所有人都以为夏雨时和鲁阿曼的故事就这么结束了,但在鲁阿曼出国近两年的时候,居然在一个谁也没有料想到的日子回来了——夏雨时大三那年七夕前一天,鲁阿曼手里拿着大学一年级的课本,悄无声息地走进教室,走到夏雨时面前,课本里包着一支永生花。夏雨时尽管觉得意外,但她还是接受了鲁阿曼的花。

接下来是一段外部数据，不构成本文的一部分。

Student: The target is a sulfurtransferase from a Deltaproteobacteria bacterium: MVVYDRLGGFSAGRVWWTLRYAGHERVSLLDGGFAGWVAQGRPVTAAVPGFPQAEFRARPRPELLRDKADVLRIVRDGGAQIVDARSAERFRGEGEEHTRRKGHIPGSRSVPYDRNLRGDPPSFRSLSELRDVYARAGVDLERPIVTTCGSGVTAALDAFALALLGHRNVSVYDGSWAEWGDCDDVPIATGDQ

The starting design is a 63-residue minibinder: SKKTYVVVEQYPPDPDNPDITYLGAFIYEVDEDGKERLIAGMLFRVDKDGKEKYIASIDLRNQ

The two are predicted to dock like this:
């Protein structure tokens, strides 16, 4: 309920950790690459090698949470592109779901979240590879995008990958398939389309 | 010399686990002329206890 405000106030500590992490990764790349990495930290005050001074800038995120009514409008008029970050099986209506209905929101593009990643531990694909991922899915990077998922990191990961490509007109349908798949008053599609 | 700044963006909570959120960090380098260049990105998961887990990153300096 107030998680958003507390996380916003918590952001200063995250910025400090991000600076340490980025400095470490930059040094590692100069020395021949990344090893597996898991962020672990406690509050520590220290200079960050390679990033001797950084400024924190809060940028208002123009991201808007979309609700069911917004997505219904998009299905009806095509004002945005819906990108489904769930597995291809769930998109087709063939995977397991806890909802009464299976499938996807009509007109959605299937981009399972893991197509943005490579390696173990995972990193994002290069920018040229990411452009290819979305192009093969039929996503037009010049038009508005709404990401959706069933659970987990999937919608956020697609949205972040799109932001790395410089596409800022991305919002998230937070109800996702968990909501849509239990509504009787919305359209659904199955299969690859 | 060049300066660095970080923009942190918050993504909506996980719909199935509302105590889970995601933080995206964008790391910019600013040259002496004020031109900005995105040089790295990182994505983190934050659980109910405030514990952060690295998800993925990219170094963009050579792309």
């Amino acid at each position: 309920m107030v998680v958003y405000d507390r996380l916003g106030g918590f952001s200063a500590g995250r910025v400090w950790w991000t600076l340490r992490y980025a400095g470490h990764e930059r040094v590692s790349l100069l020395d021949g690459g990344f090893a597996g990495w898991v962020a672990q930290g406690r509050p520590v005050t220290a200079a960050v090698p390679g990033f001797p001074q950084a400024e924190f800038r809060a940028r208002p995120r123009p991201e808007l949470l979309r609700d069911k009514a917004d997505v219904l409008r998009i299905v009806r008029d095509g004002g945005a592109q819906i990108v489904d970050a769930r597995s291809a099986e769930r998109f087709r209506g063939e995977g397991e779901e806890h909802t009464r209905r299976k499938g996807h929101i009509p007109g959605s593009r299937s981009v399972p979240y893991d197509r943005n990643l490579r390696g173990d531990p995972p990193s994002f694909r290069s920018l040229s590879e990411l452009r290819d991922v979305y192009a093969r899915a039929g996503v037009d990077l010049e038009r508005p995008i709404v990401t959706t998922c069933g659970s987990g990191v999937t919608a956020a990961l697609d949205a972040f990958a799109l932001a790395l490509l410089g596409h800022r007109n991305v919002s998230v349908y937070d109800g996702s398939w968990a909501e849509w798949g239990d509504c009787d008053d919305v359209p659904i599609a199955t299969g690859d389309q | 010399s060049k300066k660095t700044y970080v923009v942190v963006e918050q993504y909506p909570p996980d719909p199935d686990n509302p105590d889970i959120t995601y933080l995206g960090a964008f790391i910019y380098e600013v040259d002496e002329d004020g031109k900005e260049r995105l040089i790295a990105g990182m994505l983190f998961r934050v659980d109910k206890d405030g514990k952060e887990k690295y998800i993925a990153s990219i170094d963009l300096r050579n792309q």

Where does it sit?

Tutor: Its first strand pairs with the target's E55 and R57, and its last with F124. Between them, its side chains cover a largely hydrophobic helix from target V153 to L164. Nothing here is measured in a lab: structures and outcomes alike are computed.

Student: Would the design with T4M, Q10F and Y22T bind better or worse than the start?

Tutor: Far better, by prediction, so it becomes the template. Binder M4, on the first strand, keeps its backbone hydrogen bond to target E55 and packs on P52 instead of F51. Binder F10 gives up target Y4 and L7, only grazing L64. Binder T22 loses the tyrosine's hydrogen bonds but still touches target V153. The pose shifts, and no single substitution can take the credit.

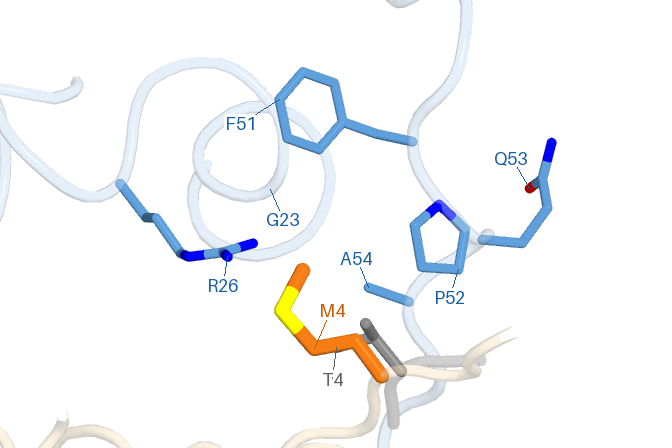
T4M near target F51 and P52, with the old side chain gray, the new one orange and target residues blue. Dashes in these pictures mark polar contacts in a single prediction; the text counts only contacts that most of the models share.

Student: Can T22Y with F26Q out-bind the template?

鲁阿曼走后,她也开始物色合适的对象。虽然入学才短短半年,但是因为之前她和鲁阿曼的暧昧关系,能入围的好男孩都名花有主了。剩下的男生,条件高的不选她,条件低的她又不想选,她就落单了。她心里着急,脸上却不动声色。本来嘛,这种事情急也没用,夏雨时只能暗暗等着第一轮淘汰赛下来,再重新对标。转眼到了大三,夏雨时本来盯上了一位,准备开始时——还好没有开始,鲁阿曼及时回来了。七夕前一天的这场表演意味强烈的表白情景剧,让鲁阿曼成了年级里耳熟能详的好男人标杆。也就是那个七夕之夜,夏雨时在鲁阿曼的床上流下了心情复杂的眼泪。鲁阿曼却很满意,他向母亲以及周围所有的人明确表示,夏雨时是个纯洁的女孩。
这年月,这样的女孩比中彩票还稀罕。
夏雨时与鲁阿曼交往后才发现,鲁阿曼是个我行我素的人,想来就来想走就走。夏雨时虽有不满,但她没有更好的选择。她仔细排了排,在认识的男孩子中鲁阿曼的条件是最好的,更重要的是,他是最有可能向她求婚的那个人。和鲁阿曼好了以后,夏雨时谨慎地要求自己和鲁阿曼之外的所有男性保持距离。她知道鲁阿曼的母亲是个十分传统的女人,在家里地位最高。她更清楚,无论家世还是容貌,自己都不算最好的,鲁阿曼的母亲之所以能够接纳她,很大程度在于鲁阿曼母亲认为她是个能守得住的女孩,还有就是她丰腴的身子适合生育。夏雨时还知道,鲁阿曼母亲的身体不太好,那么婚事应该是指日可待的,而且这日期不会等得太长。于是夏雨时几乎是把自己放在未婚妻的角色上天天等待着,但她又不得不把内心的焦虑小心掩藏好。比如刚才,鲁阿曼打电话来,夏雨时暗示他,自己就要毕业了。鲁阿曼好像没听懂,只说他还要在美国待一周,对夏雨时毕业后的安排提也没提。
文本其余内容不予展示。